State park in Nevada, United States

Cave Lake State Park is a public recreation area occupying more than 4000 acre in the Schell Creek Range, adjacent to Humboldt National Forest, in White Pine County, Nevada. The state park is located at an elevation of 7300 ft 5 mi southeast of Ely and is accessed via U.S. Route 50 and Success Summit Road. It features a 32 acre reservoir for fishing and flat-wake boating.

==History==
The Cave Creek Dam which created Cave Lake was constructed in 1932. The facility was purchased by the Nevada Department of Wildlife in 1971 for $10. Two years later it was transferred to Nevada State Parks.
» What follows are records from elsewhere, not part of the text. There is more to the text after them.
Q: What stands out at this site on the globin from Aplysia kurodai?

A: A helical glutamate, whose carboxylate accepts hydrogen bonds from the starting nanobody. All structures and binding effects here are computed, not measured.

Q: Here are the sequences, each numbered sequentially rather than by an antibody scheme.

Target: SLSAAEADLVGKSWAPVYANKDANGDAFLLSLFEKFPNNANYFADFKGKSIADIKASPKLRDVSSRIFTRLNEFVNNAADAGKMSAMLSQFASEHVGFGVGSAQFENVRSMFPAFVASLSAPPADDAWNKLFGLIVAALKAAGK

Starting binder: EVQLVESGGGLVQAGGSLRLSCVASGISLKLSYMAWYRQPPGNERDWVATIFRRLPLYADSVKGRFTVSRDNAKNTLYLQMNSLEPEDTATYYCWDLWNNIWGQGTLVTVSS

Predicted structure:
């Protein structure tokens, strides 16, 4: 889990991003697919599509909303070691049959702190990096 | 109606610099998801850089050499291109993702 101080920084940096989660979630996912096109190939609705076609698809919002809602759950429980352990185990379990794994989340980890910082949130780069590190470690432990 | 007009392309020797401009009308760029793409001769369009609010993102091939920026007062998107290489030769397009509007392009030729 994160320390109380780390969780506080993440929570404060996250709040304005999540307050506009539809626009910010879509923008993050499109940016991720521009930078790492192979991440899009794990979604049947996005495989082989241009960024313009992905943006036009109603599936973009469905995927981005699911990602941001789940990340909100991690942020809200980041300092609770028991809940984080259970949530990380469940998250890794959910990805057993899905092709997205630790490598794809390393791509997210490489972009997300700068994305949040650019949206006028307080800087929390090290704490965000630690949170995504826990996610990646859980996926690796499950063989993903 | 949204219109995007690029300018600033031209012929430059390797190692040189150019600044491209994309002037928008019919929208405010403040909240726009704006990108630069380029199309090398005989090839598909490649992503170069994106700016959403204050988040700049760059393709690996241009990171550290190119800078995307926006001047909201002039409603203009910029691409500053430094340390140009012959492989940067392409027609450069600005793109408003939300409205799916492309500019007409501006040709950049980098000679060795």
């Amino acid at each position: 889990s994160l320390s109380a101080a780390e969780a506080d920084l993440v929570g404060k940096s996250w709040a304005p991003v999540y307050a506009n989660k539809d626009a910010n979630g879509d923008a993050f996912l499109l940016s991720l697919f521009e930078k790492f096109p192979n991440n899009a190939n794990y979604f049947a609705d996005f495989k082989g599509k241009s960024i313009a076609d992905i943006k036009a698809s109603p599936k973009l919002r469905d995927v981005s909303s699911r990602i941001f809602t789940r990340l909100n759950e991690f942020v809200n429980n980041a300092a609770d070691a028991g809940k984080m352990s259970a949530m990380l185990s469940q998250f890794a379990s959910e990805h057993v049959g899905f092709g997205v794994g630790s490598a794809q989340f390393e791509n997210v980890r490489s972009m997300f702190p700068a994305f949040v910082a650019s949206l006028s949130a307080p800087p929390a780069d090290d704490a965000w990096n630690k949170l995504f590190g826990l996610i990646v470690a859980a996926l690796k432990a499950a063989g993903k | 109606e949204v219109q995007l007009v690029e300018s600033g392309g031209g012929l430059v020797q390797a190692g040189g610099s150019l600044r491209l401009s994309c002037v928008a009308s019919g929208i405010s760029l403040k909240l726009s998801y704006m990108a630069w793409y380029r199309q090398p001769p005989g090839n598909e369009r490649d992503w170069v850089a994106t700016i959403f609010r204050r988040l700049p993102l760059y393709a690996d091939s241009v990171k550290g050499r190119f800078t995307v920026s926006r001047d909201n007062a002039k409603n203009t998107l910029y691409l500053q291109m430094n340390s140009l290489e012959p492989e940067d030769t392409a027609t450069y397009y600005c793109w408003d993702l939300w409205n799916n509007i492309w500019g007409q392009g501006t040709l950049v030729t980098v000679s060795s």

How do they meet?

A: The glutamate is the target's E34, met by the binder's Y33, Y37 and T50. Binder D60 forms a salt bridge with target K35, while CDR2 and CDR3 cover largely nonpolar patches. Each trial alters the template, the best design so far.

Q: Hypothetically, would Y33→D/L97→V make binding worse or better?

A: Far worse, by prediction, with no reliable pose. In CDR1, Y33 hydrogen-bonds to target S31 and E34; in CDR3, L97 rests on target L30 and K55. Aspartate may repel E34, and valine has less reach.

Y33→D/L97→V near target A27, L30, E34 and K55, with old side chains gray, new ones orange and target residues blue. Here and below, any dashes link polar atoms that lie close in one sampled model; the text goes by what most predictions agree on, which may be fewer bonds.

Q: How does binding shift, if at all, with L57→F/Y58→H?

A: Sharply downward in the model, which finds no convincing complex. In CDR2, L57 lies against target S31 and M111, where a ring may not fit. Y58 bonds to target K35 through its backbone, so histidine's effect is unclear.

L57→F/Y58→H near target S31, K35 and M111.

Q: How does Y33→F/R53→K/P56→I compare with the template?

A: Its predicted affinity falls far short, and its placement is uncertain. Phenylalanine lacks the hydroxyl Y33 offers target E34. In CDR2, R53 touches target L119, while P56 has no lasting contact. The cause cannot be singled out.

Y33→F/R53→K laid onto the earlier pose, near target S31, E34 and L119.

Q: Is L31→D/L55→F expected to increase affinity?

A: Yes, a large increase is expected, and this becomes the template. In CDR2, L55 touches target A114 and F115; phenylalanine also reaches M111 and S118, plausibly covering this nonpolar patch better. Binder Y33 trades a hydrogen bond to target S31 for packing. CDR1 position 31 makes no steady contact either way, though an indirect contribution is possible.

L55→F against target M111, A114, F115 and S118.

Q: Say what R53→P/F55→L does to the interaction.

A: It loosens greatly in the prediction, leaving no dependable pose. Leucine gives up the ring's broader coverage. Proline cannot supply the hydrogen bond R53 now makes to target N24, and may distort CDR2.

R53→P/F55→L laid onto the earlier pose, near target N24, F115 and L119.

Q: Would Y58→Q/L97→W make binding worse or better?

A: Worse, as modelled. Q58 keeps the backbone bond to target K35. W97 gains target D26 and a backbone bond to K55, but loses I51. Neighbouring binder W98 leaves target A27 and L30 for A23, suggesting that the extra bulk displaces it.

The park saw an increase in size of 2980 acres with the completion of a land transfer from the U.S. Forest Service in 2015.

==Activities and amenities==
The park is popular for brown and rainbow trout fishing, ice fishing, crawdadding, camping, and picnicking. Hiking is offered on four developed trails, three to five miles in length. For overnight stays, the park offers a yurt and two designated campgrounds, Elk Flat and Lake View, with modern facilities. Winter activities include ice fishing, ice skating, cross-country skiing, and snowmobiling. The park hosts events as part of Ely's annual Fire and Ice Festival held in January, sufficient ice and snow permitting. The event, which began in 2003, features an ice and snow sculpture contest, and concludes with a fireworks show.